Die CDU, stärkste Kraft im Landtag, hatte ihre eigentlich für diesen Freitag geplante Entscheidung darüber vertagt, mit wem sie in Koalitionsverhandlungen einsteigt. Sie will das amtliche Endergebnis abwarten, das am 16. November kommen soll.

Hintergrund ist, dass die die SPD am Ende doch noch die Grünen überholen und zweitstärkste Kraft werden könnte. Das könnte Folgen für die Regierungsbildung haben. Denn die FDP zeigt sich nur offen für Gespräche über ein rechnerisch mögliches Ampel-Bündnis aus Grünen, SPD und FDP, wenn die SPD den Regierungschef stellen würde.

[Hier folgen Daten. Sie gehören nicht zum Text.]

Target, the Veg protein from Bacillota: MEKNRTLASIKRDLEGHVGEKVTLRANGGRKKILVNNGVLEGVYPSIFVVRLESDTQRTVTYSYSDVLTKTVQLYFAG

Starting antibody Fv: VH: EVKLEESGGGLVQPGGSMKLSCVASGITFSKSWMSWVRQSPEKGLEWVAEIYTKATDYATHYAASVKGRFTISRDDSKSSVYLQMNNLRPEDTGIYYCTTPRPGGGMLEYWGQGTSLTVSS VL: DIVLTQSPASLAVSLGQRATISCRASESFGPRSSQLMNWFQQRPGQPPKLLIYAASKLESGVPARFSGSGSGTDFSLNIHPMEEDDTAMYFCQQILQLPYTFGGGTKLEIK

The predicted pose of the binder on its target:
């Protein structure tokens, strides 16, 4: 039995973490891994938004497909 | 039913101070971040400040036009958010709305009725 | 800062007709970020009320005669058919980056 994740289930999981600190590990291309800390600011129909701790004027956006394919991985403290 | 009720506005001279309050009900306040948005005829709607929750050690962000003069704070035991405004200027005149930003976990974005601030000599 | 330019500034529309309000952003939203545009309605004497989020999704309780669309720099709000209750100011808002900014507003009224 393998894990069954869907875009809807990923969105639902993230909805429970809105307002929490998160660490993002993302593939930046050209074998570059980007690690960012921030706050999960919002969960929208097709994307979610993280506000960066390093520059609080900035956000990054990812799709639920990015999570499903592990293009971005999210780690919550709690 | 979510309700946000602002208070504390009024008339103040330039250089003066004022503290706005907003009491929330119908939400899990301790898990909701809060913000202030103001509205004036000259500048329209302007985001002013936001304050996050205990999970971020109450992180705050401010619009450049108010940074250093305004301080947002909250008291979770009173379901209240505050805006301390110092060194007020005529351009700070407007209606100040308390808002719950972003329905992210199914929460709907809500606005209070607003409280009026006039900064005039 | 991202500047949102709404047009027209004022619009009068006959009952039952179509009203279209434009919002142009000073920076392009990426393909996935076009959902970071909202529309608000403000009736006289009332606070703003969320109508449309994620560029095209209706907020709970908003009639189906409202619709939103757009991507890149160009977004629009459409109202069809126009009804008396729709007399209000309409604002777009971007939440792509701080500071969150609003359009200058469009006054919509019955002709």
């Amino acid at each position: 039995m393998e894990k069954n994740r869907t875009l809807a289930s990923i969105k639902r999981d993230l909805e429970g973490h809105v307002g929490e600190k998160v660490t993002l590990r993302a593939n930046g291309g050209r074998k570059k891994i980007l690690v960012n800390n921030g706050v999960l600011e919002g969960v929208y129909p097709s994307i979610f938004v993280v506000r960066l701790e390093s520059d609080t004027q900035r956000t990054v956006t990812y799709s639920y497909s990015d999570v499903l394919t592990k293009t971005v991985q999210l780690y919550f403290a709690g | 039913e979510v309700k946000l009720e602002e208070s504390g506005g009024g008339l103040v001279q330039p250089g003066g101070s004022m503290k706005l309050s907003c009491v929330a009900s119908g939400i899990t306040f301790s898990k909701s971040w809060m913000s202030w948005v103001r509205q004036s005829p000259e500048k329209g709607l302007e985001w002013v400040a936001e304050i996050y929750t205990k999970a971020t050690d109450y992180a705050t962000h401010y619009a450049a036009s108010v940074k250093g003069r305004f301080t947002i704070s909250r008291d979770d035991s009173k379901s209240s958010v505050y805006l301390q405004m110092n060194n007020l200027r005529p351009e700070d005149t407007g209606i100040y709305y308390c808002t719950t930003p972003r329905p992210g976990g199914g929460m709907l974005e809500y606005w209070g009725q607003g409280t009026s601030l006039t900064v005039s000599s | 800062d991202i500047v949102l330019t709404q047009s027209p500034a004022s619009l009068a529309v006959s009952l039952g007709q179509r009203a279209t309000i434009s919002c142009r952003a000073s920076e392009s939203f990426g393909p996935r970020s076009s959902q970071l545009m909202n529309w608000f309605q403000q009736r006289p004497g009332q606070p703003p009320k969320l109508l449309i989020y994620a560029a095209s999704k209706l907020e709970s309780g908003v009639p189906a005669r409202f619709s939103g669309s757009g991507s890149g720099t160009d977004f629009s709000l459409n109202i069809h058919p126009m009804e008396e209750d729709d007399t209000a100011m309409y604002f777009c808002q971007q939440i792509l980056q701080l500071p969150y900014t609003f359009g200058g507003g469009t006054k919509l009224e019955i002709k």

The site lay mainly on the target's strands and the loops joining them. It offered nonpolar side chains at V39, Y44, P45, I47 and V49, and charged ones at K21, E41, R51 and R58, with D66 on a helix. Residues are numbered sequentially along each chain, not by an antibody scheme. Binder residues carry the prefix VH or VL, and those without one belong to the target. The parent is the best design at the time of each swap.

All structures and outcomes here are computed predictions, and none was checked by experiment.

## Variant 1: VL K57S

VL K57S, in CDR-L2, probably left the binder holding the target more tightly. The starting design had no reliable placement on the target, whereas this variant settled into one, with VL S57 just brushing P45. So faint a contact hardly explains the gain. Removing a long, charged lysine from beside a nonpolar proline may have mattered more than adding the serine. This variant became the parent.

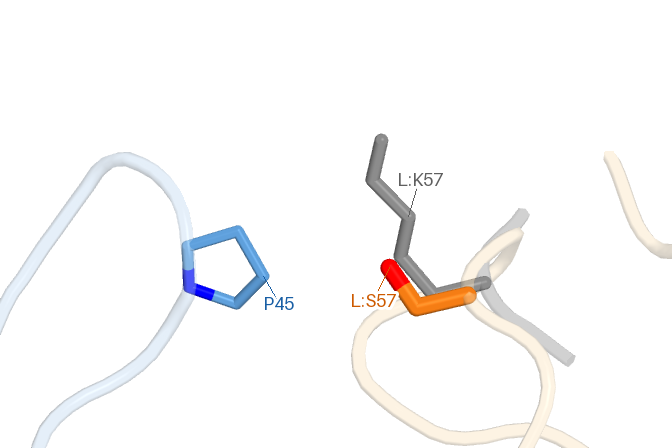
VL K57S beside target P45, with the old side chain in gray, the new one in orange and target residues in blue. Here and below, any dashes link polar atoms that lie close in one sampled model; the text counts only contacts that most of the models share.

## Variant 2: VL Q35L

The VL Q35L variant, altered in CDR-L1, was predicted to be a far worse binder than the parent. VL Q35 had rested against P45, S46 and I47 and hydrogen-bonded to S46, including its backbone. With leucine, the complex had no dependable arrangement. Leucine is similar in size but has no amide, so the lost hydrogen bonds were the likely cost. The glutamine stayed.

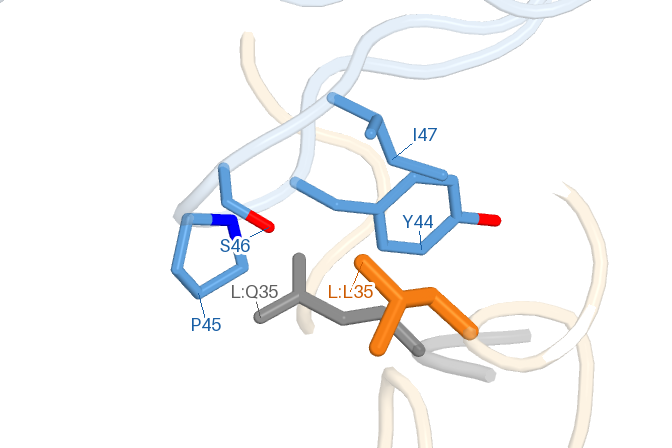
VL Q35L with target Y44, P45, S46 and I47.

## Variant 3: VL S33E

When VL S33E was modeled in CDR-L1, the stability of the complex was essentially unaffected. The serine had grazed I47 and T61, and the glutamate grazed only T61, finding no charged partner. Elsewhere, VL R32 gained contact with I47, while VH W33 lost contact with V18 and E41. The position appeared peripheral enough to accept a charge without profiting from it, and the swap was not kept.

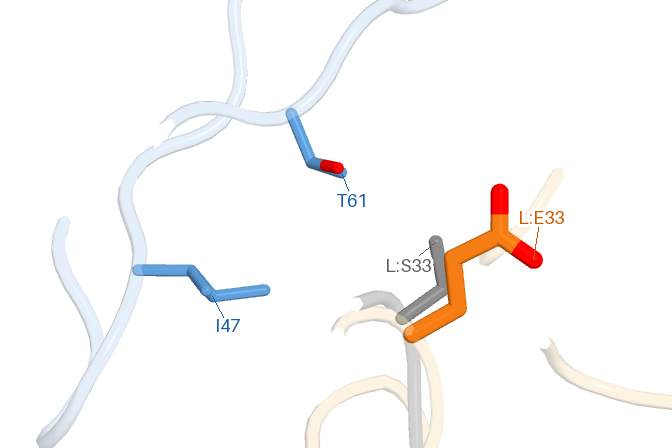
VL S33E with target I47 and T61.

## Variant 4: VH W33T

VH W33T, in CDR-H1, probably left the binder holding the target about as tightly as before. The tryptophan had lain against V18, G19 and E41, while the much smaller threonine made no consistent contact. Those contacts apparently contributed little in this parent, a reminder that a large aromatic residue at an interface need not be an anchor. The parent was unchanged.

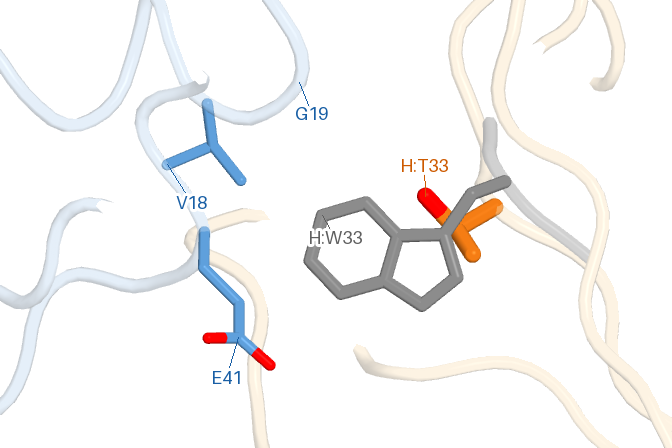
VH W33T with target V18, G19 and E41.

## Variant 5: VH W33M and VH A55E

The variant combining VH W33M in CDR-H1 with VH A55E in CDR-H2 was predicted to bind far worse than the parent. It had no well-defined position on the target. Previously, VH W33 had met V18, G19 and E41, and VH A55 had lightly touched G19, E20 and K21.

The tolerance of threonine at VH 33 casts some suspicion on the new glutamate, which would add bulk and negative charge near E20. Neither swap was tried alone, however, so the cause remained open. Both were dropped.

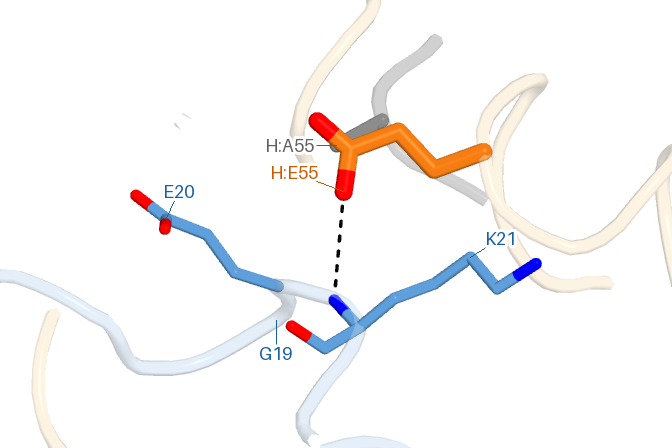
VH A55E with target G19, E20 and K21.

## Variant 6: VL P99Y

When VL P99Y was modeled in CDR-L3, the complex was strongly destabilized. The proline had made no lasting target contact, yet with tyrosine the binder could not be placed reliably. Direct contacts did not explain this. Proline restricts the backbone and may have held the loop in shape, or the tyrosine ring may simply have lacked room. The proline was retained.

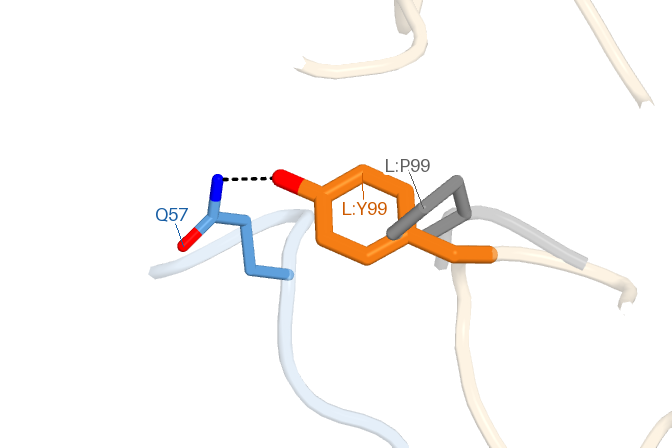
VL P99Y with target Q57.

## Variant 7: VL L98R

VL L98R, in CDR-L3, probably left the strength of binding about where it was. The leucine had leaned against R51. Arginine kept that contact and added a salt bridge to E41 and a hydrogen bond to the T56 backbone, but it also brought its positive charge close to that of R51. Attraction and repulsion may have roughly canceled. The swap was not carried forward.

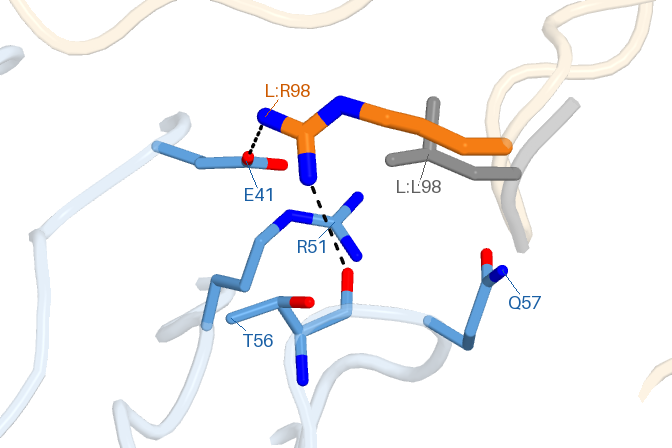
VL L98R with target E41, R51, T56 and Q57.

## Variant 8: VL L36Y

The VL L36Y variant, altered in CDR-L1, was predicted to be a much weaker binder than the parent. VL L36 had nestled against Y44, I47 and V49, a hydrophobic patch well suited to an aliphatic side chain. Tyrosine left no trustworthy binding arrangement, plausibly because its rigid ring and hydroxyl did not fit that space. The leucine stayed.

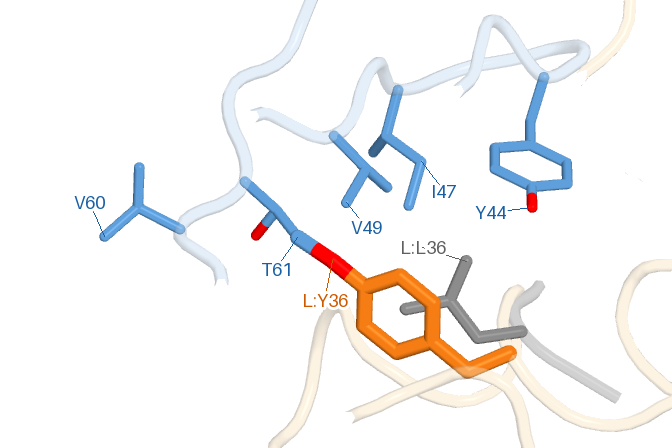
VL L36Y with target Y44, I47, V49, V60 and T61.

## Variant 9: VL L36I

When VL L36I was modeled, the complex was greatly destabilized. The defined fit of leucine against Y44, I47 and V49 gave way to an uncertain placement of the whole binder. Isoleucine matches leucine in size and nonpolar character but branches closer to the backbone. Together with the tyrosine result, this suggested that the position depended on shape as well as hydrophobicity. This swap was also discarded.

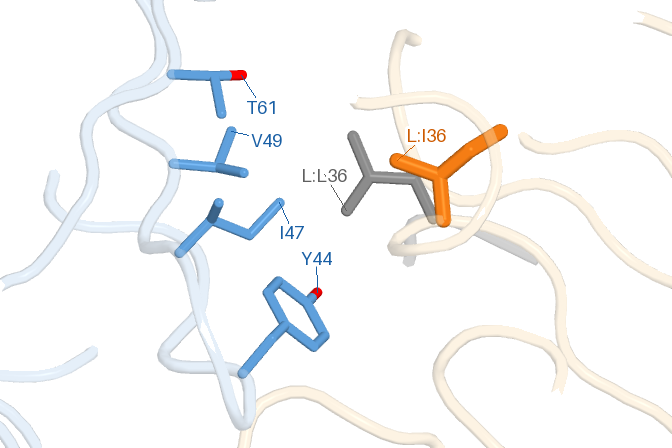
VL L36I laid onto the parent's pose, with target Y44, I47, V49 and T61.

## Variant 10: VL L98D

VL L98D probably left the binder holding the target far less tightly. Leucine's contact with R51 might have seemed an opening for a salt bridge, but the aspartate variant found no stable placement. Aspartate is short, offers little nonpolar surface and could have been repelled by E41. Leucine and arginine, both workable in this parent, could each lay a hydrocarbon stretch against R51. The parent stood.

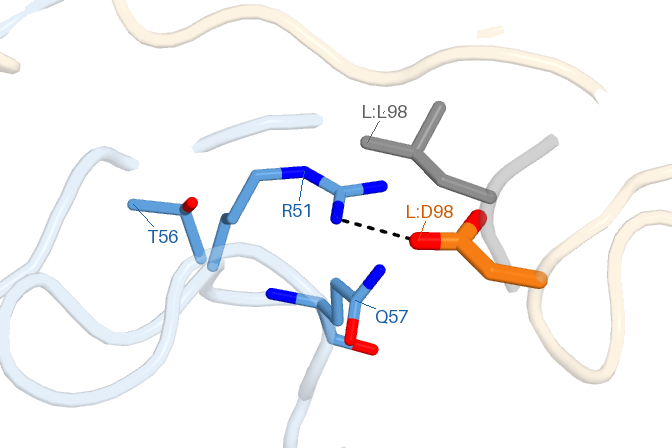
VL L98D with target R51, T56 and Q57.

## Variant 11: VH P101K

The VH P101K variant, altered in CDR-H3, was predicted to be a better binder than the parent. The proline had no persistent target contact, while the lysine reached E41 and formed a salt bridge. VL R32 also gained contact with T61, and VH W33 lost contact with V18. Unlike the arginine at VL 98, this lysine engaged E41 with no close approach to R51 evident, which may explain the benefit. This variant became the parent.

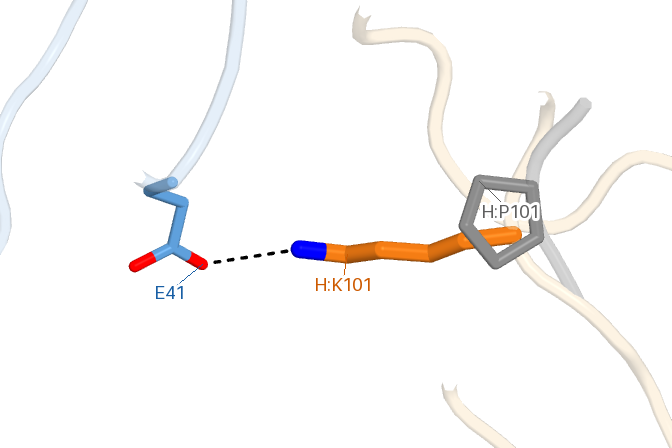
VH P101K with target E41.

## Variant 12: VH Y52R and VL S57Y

5:00 Uhr: Der Politologe Wolfgang Schröder sieht die Landtagswahl in Hessen als „kleine Bundestagswahl“. Viele Wähler seien eigentlich zufrieden mit der Arbeit der Landesregierung, hätten sich aber von bundespolitischen Motiven leiten lassen, erklärte der Professor der Uni Kassel der Deutschen Presse-Agentur. „Parteien wie die AfD, Linke und Grüne haben davon profitiert, weil sie nicht an der Regierung beteiligt sind.“ Für den Bund könnte die jetzige Situation zu einer „paradoxen Stabilisierung der Regierung“ führen, sagte Schröder. Die beiden Partner der Großen Koalition seien zu sehr aufeinander angewiesen. „Neuwahlen oder ein Personalwechsel könnten als Flucht aus der Verantwortung gewertet werden.“

In der Regel beansprucht in einer Koalition die Partei mit den meisten Zweitstimmen das Amt des Ministerpräsidenten für sich. In der Wahlnacht hatte ein langsames Computersystem die Auszählung verzögert. Außerdem gab es in Frankfurter Wahlbezirken teils erhebliche Pannen mit falsch übermittelten Werten. Die Stadt hat nach eigener Darstellung die Fehler mittlerweile korrigiert. Allerdings werden auch andernorts in Hessen noch die Wahlergebnisse überprüft, teilweise wird auch neu gezählt.